ENTRIES SUPPLIED -

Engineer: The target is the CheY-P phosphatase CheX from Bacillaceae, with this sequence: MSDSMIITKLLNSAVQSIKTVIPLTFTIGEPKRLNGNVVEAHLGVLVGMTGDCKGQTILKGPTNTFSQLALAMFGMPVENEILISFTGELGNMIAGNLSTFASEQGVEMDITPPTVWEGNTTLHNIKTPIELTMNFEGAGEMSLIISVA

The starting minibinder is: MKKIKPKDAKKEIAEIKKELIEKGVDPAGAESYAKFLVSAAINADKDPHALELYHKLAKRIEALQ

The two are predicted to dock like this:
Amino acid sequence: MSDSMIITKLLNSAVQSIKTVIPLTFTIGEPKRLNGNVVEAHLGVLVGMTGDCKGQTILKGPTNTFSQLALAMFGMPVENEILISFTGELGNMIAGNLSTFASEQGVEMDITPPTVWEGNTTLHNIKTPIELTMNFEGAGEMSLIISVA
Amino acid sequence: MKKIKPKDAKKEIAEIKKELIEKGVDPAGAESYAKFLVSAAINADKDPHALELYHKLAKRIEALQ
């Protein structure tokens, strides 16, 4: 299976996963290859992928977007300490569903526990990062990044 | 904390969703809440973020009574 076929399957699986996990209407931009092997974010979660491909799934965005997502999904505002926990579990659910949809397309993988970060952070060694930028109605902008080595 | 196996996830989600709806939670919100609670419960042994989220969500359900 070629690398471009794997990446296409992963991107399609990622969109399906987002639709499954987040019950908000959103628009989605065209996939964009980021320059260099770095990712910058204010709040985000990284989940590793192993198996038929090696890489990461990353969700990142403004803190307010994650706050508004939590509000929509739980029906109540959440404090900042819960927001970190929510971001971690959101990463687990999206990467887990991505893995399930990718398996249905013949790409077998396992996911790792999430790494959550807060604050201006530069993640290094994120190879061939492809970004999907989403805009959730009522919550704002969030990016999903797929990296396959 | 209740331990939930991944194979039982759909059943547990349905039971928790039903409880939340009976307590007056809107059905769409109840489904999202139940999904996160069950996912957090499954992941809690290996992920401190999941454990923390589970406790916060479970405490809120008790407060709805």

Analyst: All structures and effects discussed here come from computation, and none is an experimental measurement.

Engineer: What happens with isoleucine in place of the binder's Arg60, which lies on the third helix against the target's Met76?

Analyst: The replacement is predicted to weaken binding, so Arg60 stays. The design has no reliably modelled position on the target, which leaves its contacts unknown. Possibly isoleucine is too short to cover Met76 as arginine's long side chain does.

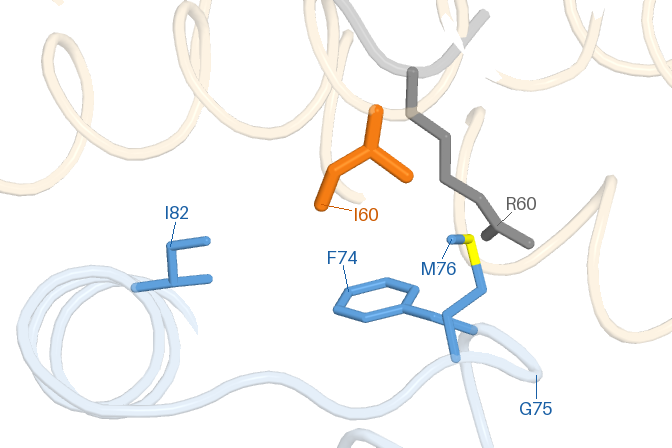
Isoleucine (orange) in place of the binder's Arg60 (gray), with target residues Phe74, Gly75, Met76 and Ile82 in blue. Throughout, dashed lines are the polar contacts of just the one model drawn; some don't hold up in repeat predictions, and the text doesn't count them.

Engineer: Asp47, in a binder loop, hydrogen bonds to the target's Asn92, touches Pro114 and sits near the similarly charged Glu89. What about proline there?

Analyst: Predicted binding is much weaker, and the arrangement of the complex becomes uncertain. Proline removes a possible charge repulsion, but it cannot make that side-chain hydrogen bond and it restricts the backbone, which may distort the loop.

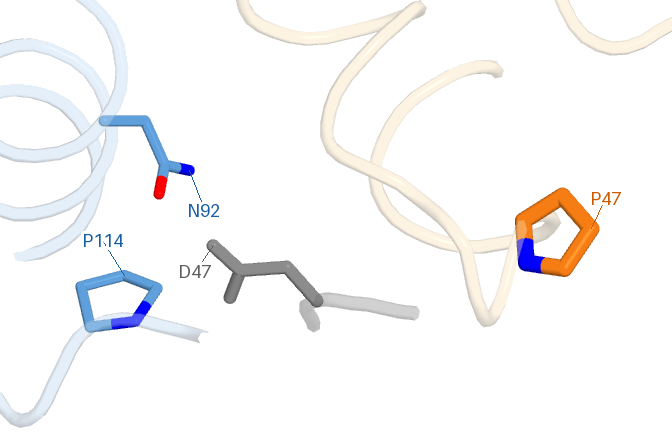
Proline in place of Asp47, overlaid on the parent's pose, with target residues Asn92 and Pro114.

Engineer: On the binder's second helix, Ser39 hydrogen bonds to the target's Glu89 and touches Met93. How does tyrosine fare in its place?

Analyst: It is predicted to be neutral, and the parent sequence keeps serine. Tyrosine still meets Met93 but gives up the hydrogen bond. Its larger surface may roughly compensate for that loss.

==

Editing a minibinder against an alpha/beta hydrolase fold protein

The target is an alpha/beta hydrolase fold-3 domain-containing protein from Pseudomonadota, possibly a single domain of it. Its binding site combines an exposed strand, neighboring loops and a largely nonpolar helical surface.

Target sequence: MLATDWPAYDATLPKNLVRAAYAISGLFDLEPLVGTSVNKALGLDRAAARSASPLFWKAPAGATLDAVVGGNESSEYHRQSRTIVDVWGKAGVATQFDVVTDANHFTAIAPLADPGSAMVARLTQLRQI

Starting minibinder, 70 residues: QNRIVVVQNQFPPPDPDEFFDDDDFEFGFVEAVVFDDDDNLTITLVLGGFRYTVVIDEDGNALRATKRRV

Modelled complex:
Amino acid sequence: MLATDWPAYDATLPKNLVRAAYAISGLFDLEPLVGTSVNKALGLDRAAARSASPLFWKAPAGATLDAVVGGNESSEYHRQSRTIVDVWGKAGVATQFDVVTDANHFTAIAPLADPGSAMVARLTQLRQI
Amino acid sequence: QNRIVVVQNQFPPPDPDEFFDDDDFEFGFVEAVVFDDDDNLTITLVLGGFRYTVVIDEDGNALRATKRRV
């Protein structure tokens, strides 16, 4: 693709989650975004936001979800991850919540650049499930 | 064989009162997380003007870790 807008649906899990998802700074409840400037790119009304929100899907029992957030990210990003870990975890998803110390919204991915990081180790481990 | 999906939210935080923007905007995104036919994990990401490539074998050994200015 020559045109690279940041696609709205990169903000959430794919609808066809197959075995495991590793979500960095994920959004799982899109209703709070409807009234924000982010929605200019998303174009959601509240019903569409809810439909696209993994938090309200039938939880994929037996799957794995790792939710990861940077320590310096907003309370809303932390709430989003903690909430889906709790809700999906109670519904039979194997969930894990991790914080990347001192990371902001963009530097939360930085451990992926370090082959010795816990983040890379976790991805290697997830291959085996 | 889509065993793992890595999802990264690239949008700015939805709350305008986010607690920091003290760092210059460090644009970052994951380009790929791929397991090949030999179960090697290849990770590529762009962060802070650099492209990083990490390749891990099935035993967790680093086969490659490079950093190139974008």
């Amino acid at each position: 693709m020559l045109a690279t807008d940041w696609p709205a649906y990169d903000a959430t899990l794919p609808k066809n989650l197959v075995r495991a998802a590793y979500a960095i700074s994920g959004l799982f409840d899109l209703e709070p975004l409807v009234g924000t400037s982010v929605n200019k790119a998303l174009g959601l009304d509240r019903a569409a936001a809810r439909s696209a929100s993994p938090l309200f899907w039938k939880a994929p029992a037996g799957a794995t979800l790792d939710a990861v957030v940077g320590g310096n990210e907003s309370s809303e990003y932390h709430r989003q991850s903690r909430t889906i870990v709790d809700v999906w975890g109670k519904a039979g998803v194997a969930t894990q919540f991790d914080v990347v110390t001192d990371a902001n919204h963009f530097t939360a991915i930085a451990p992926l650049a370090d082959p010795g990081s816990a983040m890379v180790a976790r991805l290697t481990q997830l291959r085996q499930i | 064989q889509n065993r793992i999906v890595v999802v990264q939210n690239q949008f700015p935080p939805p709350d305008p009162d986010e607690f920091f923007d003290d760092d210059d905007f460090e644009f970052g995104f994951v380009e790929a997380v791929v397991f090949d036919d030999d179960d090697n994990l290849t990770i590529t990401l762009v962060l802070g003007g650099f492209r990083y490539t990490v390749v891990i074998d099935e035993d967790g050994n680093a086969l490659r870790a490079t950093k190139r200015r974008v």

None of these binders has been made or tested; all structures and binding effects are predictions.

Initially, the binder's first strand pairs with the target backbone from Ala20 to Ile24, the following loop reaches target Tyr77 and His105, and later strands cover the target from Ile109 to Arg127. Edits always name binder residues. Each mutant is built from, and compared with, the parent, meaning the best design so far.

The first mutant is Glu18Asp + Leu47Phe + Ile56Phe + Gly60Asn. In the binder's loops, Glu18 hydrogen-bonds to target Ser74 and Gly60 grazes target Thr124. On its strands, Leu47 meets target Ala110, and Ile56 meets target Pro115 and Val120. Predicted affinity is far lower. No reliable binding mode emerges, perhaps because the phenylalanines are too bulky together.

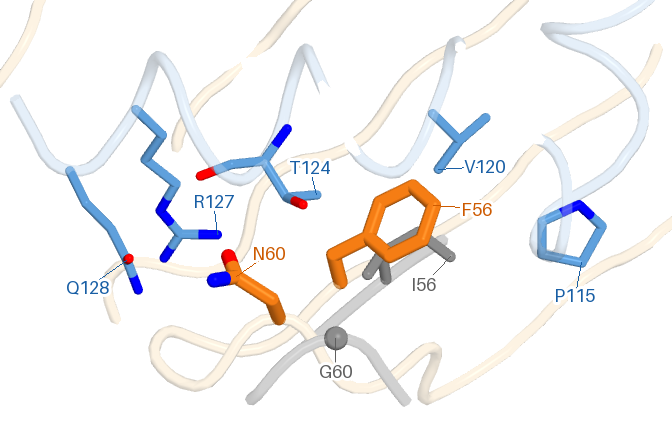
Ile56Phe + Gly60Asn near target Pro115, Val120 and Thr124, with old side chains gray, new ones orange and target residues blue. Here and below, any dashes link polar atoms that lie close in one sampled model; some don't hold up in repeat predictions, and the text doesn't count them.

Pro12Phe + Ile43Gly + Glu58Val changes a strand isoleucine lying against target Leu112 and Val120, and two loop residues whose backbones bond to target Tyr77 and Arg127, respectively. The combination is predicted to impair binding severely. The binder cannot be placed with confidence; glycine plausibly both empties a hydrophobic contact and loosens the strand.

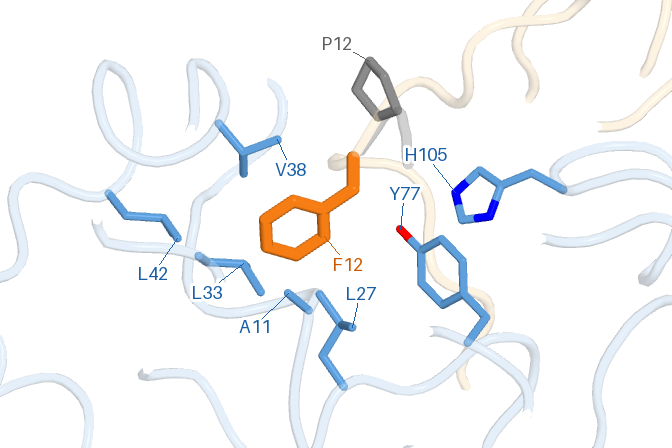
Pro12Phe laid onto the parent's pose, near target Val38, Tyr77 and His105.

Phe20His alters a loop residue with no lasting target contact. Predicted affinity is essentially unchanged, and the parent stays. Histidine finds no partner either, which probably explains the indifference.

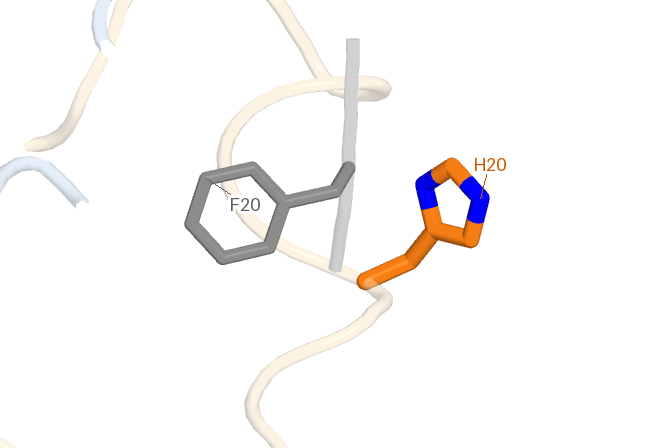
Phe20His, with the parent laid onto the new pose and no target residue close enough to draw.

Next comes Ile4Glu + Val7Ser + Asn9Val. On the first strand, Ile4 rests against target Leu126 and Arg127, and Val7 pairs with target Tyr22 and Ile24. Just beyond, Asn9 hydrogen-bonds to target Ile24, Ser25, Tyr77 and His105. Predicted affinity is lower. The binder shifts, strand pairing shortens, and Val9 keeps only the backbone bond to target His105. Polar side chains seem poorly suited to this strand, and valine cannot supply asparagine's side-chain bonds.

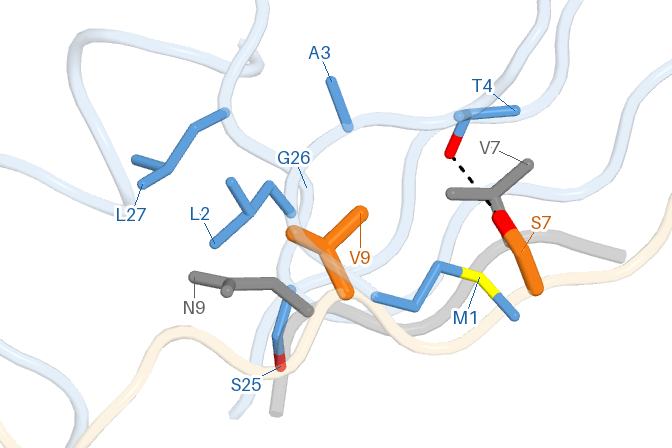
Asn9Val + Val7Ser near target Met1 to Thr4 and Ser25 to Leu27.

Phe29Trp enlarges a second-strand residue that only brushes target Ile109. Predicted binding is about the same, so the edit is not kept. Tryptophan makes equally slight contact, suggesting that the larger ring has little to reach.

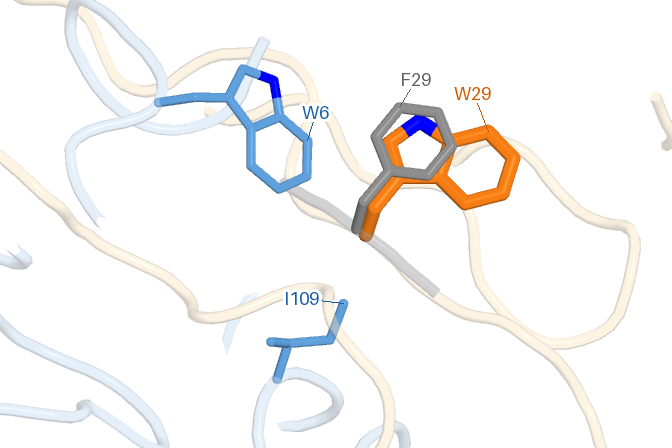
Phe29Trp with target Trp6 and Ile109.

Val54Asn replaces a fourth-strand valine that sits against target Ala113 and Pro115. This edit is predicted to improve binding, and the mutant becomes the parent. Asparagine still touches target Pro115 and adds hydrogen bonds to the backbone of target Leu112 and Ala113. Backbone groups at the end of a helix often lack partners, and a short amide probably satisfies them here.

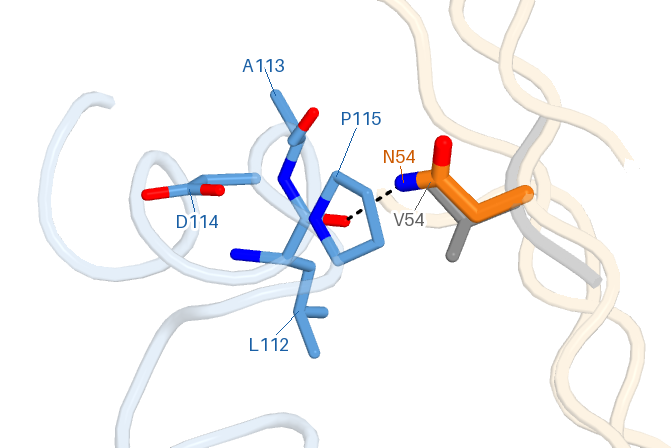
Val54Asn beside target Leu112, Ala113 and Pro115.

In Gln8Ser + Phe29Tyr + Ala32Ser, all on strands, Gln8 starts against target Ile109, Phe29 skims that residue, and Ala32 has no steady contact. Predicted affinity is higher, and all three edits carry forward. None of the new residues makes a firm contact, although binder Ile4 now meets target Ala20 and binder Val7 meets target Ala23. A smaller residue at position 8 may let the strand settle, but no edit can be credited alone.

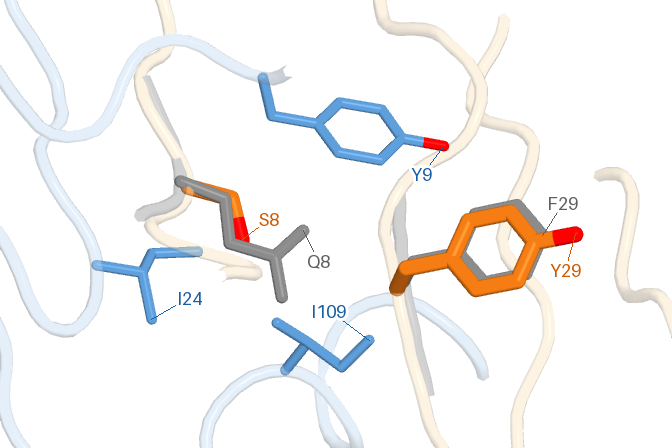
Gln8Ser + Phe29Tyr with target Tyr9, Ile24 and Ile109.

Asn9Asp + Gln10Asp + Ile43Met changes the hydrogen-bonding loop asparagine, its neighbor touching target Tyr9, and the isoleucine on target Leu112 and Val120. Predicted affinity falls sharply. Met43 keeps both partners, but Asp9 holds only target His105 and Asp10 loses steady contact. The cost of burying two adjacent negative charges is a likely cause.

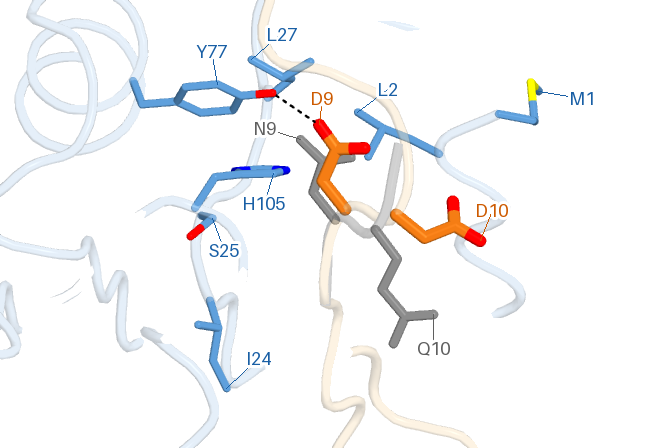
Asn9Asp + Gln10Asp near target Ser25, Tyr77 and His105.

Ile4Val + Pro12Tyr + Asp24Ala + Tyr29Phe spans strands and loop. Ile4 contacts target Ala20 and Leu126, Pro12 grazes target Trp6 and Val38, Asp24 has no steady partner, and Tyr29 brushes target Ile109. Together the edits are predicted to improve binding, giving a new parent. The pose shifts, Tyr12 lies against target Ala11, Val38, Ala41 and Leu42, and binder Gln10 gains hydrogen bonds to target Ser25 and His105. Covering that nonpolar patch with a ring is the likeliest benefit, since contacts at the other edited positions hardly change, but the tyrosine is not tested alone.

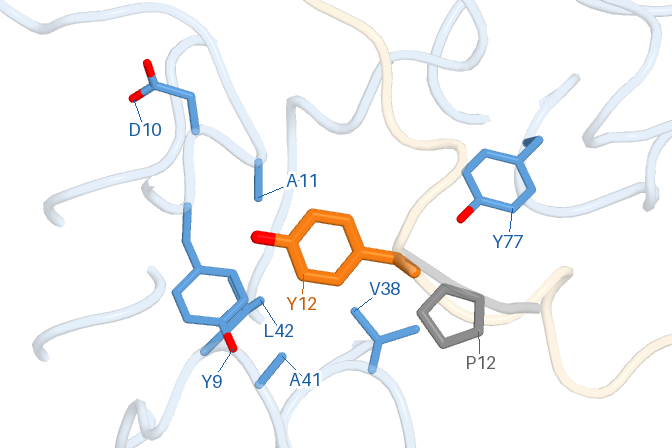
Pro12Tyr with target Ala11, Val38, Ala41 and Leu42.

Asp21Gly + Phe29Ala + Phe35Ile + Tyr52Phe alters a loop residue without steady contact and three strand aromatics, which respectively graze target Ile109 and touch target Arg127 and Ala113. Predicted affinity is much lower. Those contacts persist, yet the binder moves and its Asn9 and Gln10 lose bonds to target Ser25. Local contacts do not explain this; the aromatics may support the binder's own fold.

WORK REQUIRED -
Wherever the string "alpha" occurs in the data, copy the line that holds it.

EXPECTED ANSWER -
Editing a minibinder against an alpha/beta hydrolase fold protein
The target is an alpha/beta hydrolase fold-3 domain-containing protein from Pseudomonadota, possibly a single domain of it. Its binding site combines an exposed strand, neighboring loops and a largely nonpolar helical surface.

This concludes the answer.